- [WHAT THE EXERCISE ASKS] Your answer should consist of the listing, repeated exactly.

- [SUPPLIED RECORDS]
-- -- --

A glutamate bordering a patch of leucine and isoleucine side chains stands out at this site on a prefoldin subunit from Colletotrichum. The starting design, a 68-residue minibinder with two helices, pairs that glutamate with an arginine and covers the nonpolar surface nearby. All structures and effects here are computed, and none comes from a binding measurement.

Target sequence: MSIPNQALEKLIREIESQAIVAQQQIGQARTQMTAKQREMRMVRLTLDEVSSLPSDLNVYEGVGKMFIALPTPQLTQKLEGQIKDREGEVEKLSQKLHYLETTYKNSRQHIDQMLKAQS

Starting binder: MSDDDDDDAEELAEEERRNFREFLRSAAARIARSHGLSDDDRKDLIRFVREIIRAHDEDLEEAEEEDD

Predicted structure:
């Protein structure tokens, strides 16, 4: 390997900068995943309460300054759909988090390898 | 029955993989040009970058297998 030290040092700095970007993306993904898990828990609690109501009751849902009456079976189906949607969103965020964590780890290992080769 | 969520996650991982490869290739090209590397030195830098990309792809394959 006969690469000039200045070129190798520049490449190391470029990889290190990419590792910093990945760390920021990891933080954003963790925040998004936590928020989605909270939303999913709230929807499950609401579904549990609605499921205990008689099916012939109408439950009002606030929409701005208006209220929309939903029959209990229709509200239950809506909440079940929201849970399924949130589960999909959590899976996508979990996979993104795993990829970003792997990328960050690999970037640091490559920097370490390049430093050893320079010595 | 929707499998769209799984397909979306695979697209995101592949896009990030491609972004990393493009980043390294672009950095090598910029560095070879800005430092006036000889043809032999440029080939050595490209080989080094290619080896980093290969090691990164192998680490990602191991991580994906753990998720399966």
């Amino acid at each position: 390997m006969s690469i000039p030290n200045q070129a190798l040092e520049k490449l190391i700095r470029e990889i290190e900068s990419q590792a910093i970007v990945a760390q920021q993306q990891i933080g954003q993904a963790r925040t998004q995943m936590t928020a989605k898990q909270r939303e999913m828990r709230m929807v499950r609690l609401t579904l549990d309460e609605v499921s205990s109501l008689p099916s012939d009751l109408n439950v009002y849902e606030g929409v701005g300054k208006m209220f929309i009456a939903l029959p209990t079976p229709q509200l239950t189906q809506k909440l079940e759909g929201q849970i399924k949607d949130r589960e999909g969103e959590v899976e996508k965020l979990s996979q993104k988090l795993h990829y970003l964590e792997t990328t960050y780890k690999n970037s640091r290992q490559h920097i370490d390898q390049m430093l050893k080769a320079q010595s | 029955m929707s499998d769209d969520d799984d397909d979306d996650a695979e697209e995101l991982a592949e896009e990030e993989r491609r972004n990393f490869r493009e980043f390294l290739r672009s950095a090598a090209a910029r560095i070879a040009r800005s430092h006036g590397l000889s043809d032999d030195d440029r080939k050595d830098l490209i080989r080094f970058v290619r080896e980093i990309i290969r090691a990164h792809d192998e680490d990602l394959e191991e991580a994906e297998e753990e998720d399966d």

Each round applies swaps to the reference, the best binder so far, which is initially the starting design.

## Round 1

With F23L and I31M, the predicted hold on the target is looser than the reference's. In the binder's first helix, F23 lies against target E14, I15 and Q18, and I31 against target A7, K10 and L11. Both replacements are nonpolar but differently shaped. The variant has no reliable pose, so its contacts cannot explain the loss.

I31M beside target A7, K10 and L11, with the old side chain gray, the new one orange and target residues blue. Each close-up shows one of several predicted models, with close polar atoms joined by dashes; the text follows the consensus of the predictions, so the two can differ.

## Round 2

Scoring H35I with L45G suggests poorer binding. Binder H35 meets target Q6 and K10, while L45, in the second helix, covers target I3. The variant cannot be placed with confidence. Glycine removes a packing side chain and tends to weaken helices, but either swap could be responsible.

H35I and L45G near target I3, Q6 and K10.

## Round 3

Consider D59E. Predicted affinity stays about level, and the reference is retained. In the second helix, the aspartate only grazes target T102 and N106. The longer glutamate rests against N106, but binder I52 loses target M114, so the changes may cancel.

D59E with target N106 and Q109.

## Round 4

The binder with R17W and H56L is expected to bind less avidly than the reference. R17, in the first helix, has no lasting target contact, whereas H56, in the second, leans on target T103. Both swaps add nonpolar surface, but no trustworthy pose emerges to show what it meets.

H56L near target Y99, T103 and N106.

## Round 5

-- -- --

- [WRITTEN SOLUTION]
A glutamate bordering a patch of leucine and isoleucine side chains stands out at this site on a prefoldin subunit from Colletotrichum. The starting design, a 68-residue minibinder with two helices, pairs that glutamate with an arginine and covers the nonpolar surface nearby. All structures and effects here are computed, and none comes from a binding measurement.

Target sequence: MSIPNQALEKLIREIESQAIVAQQQIGQARTQMTAKQREMRMVRLTLDEVSSLPSDLNVYEGVGKMFIALPTPQLTQKLEGQIKDREGEVEKLSQKLHYLETTYKNSRQHIDQMLKAQS

Starting binder: MSDDDDDDAEELAEEERRNFREFLRSAAARIARSHGLSDDDRKDLIRFVREIIRAHDEDLEEAEEEDD

Predicted structure:
């Protein structure tokens, strides 16, 4: 390997900068995943309460300054759909988090390898 | 029955993989040009970058297998 030290040092700095970007993306993904898990828990609690109501009751849902009456079976189906949607969103965020964590780890290992080769 | 969520996650991982490869290739090209590397030195830098990309792809394959 006969690469000039200045070129190798520049490449190391470029990889290190990419590792910093990945760390920021990891933080954003963790925040998004936590928020989605909270939303999913709230929807499950609401579904549990609605499921205990008689099916012939109408439950009002606030929409701005208006209220929309939903029959209990229709509200239950809506909440079940929201849970399924949130589960999909959590899976996508979990996979993104795993990829970003792997990328960050690999970037640091490559920097370490390049430093050893320079010595 | 929707499998769209799984397909979306695979697209995101592949896009990030491609972004990393493009980043390294672009950095090598910029560095070879800005430092006036000889043809032999440029080939050595490209080989080094290619080896980093290969090691990164192998680490990602191991991580994906753990998720399966």
């Amino acid at each position: 390997m006969s690469i000039p030290n200045q070129a190798l040092e520049k490449l190391i700095r470029e990889i290190e900068s990419q590792a910093i970007v990945a760390q920021q993306q990891i933080g954003q993904a963790r925040t998004q995943m936590t928020a989605k898990q909270r939303e999913m828990r709230m929807v499950r609690l609401t579904l549990d309460e609605v499921s205990s109501l008689p099916s012939d009751l109408n439950v009002y849902e606030g929409v701005g300054k208006m209220f929309i009456a939903l029959p209990t079976p229709q509200l239950t189906q809506k909440l079940e759909g929201q849970i399924k949607d949130r589960e999909g969103e959590v899976e996508k965020l979990s996979q993104k988090l795993h990829y970003l964590e792997t990328t960050y780890k690999n970037s640091r290992q490559h920097i370490d390898q390049m430093l050893k080769a320079q010595s | 029955m929707s499998d769209d969520d799984d397909d979306d996650a695979e697209e995101l991982a592949e896009e990030e993989r491609r972004n990393f490869r493009e980043f390294l290739r672009s950095a090598a090209a910029r560095i070879a040009r800005s430092h006036g590397l000889s043809d032999d030195d440029r080939k050595d830098l490209i080989r080094f970058v290619r080896e980093i990309i290969r090691a990164h792809d192998e680490d990602l394959e191991e991580a994906e297998e753990e998720d399966d």

Each round applies swaps to the reference, the best binder so far, which is initially the starting design.

## Round 1

With F23L and I31M, the predicted hold on the target is looser than the reference's. In the binder's first helix, F23 lies against target E14, I15 and Q18, and I31 against target A7, K10 and L11. Both replacements are nonpolar but differently shaped. The variant has no reliable pose, so its contacts cannot explain the loss.

I31M beside target A7, K10 and L11, with the old side chain gray, the new one orange and target residues blue. Each close-up shows one of several predicted models, with close polar atoms joined by dashes; the text follows the consensus of the predictions, so the two can differ.

## Round 2

Scoring H35I with L45G suggests poorer binding. Binder H35 meets target Q6 and K10, while L45, in the second helix, covers target I3. The variant cannot be placed with confidence. Glycine removes a packing side chain and tends to weaken helices, but either swap could be responsible.

H35I and L45G near target I3, Q6 and K10.

## Round 3

Consider D59E. Predicted affinity stays about level, and the reference is retained. In the second helix, the aspartate only grazes target T102 and N106. The longer glutamate rests against N106, but binder I52 loses target M114, so the changes may cancel.

D59E with target N106 and Q109.

## Round 4

The binder with R17W and H56L is expected to bind less avidly than the reference. R17, in the first helix, has no lasting target contact, whereas H56, in the second, leans on target T103. Both swaps add nonpolar surface, but no trustworthy pose emerges to show what it meets.

H56L near target Y99, T103 and N106.

## Round 5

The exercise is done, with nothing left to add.